AMP will use the latest funding to scale its business operations while continuing its international expansion. Demand for robotics to retrofit existing recycling infrastructure continues to thrive; among historic demand for recycled commodities of all types, the industry needs capacity to meet the 2025 goals of consumer packaged goods companies that have committed to the use of post-consumer recycled (PCR) content. The company’s core technology business has grown accordingly; the new capital will enhance manufacturing capacity to support a fleet of approximately 275 robots around the world and further AMP’s ongoing development of AI-enabled automation applications for recycling, like AMP Vortex™, the company’s latest innovation for recovery of film and flexible packaging. AMP also has three production facilities in the Denver, Atlanta, and Cleveland metropolitan areas; the funding will help drive further growth of the company’s secondary sortation business in the United States.
Samsara Eco raises $54M AUD for its ‘infinite plastic recycling’ tech
Samsara Eco, an Australian startup that uses enzyme-based technology to break down plastic into its core molecules, announced today it has raised $54 million AUD (about $34.7 million USD) in Series A funding. The company is planning to build its first plastic recycling facility in Melbourne later this year, with the target of full-scale production by 2023.
Samsara’s new funding will be used for expansion, building its library of plastic-eating enzymes and funding its first commercial facility, which it says will be able to infinitely recycle 20,000 tons of plastic starting in 2024. It will also grow its engineering team and expand operations into Europe and North America.

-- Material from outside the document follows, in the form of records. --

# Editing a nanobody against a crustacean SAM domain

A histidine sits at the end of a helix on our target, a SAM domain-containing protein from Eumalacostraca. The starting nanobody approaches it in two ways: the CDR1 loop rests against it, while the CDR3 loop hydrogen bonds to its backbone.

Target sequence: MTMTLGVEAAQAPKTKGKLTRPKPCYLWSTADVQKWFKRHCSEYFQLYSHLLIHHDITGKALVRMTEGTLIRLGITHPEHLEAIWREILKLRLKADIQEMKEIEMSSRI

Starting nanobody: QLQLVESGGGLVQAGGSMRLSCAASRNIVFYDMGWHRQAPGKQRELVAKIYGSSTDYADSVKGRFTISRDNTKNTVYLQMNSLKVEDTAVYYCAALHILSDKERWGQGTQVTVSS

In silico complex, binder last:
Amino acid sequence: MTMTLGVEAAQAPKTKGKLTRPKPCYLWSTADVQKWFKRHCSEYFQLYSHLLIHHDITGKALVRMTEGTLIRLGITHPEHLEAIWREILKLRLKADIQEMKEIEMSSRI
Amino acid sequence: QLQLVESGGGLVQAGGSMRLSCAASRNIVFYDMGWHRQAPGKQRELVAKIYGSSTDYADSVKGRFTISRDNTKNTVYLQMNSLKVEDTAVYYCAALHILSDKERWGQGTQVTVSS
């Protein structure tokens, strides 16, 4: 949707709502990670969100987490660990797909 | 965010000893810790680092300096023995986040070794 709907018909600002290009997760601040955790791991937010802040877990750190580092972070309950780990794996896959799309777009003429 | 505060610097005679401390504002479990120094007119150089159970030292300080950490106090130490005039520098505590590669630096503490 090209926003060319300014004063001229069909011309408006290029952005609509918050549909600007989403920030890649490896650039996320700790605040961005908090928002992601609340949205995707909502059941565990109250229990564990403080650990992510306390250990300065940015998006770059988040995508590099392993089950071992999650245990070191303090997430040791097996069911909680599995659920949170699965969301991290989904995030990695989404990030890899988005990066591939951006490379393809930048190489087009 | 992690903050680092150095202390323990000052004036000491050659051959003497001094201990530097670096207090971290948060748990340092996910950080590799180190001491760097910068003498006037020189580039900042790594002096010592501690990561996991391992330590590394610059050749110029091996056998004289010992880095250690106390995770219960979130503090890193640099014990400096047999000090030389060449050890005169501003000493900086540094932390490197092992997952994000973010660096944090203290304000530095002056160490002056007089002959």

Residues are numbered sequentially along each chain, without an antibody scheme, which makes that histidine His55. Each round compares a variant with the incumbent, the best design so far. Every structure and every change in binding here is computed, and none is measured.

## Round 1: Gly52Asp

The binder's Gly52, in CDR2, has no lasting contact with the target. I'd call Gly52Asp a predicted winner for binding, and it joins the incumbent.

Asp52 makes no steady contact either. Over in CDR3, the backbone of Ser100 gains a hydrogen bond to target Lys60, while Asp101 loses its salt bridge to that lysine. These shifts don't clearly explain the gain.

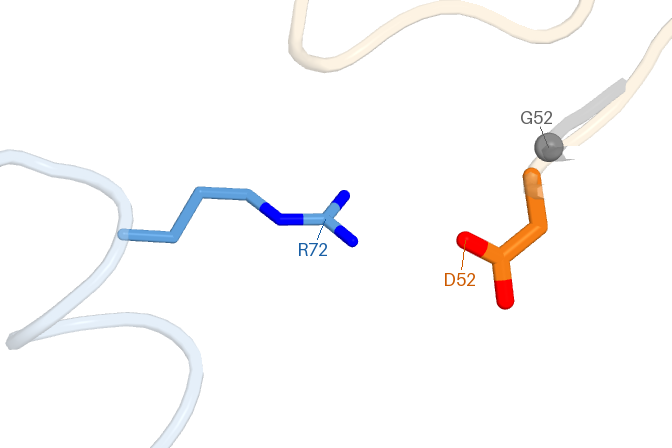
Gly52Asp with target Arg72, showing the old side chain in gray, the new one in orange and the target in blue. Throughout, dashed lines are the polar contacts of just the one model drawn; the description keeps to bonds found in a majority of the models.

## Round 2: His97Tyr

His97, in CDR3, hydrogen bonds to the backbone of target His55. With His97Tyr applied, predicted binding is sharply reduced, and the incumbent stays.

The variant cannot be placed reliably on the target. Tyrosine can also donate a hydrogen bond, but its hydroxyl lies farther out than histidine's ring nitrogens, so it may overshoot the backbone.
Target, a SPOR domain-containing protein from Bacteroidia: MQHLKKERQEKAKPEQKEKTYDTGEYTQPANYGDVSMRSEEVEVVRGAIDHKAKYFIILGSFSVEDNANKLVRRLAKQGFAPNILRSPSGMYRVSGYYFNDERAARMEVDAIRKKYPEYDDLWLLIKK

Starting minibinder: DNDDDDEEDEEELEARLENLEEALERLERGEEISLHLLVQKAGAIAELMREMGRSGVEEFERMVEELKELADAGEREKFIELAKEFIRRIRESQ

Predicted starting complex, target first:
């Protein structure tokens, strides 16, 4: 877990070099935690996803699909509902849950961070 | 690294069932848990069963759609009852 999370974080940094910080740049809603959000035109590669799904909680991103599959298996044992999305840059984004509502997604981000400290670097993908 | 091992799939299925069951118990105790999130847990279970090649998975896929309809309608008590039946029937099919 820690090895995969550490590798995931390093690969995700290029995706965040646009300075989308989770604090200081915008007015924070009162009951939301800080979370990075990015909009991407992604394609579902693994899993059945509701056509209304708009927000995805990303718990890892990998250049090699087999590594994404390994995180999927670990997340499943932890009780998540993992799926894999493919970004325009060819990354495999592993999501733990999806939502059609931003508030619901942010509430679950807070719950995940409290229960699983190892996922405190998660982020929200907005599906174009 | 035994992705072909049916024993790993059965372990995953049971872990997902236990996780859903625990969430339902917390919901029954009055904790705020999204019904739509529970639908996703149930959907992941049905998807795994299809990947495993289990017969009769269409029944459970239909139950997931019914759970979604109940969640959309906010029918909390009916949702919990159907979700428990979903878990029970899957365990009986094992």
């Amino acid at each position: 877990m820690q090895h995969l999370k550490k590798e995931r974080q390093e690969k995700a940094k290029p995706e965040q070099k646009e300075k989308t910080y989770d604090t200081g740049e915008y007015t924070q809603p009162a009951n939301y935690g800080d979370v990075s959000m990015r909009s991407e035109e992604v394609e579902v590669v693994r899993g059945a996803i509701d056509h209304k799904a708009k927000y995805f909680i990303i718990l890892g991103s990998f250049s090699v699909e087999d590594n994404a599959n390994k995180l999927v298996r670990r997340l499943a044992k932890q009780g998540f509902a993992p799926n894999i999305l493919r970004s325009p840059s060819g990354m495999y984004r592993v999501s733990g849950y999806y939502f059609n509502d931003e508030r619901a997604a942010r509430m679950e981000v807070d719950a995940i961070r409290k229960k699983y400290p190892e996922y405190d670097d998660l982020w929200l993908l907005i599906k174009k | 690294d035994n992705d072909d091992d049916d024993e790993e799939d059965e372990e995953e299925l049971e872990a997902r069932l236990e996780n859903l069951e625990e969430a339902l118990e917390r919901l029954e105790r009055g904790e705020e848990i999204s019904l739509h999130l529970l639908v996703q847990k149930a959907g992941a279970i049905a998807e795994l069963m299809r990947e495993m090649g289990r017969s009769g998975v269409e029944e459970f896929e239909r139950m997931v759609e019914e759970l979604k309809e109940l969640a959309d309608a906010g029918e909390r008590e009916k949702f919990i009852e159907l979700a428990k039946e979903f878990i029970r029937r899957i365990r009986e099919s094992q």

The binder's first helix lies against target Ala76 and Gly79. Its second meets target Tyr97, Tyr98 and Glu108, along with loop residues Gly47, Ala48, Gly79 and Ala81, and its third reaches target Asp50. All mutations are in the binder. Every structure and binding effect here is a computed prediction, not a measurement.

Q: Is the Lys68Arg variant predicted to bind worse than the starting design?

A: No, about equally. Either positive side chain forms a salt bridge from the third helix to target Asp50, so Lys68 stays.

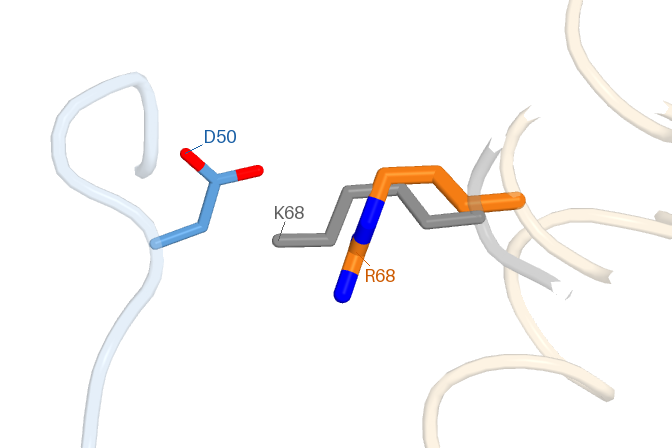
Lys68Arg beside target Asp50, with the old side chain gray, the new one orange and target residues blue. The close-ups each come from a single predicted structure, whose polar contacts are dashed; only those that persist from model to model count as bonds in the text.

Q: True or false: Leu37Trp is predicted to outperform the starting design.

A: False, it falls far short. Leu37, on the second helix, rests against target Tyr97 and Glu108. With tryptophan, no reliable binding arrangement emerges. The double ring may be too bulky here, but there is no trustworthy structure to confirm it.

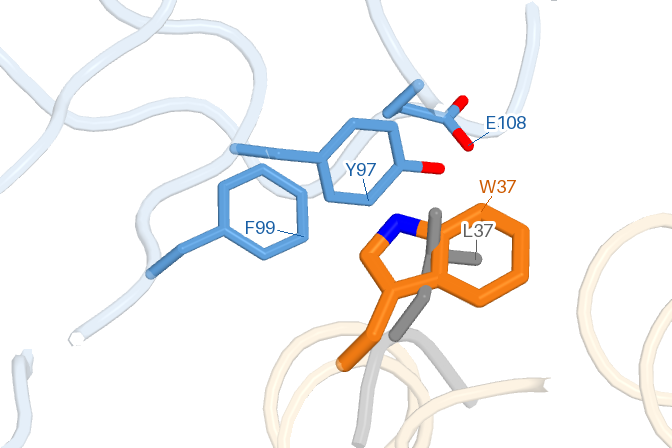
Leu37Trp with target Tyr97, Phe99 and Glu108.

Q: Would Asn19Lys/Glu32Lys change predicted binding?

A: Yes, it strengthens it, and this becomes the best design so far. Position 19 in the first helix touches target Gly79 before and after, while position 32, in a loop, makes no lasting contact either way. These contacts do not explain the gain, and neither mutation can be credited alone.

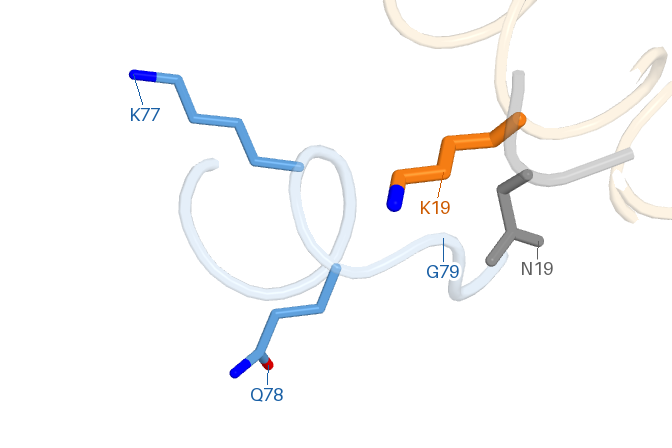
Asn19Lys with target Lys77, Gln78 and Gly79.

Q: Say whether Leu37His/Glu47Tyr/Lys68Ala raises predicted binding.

Software Defined Automation Fuels Growth Through $10M Seed Round Led by Insight Partners
Software Defined Automation, a leading innovator turning factories into software systems, announced it has raised $10 million in a seed round led by global software investor Insight Partners, with additional investment from Baukunst VC, Fly Ventures, and First Momentum. The funds will be used to scale customer adoption and extend its solution portfolio.
Software Defined Automation revolutionizes factory automation with an Industrial-Control-as-a-Service offering. Industrial-Control-as-a-Service (ICaaS) is centered around cloud-based management of existing PLCs (TechOps), Git-enabled PLC code versioning and collaboration (DevOps), as well as virtualization of PLCs on edge servers (Virtual PLC). In combination, these technologies have the power to break down proprietary silos in control technology stacks and enable API-based modern microservices architecture. This new paradigm transforms the daily lives of automation professionals by bringing remote work, cloud security, resilience, collaboration tools and independence from proprietary automation vendor hardware to the modern factory.
Blackstone, Emerson Electric Strike $14 Billion Buyout Deal
Emerson Electric Co. is selling a majority stake in its climate-technologies business to Blackstone Inc. in a transformational deal for the industrial company that would value the unit at $14 billion including debt and mark the biggest private-equity buyout in months at a time when such activity has been choked off by market volatility.
The deal, announced Monday, would give Blackstone a 55% stake in the unit, which sells compressors and other HVAC products and services used in commercial and residential heating and cooling as well as cold storage. Emerson would retain a 45% stake.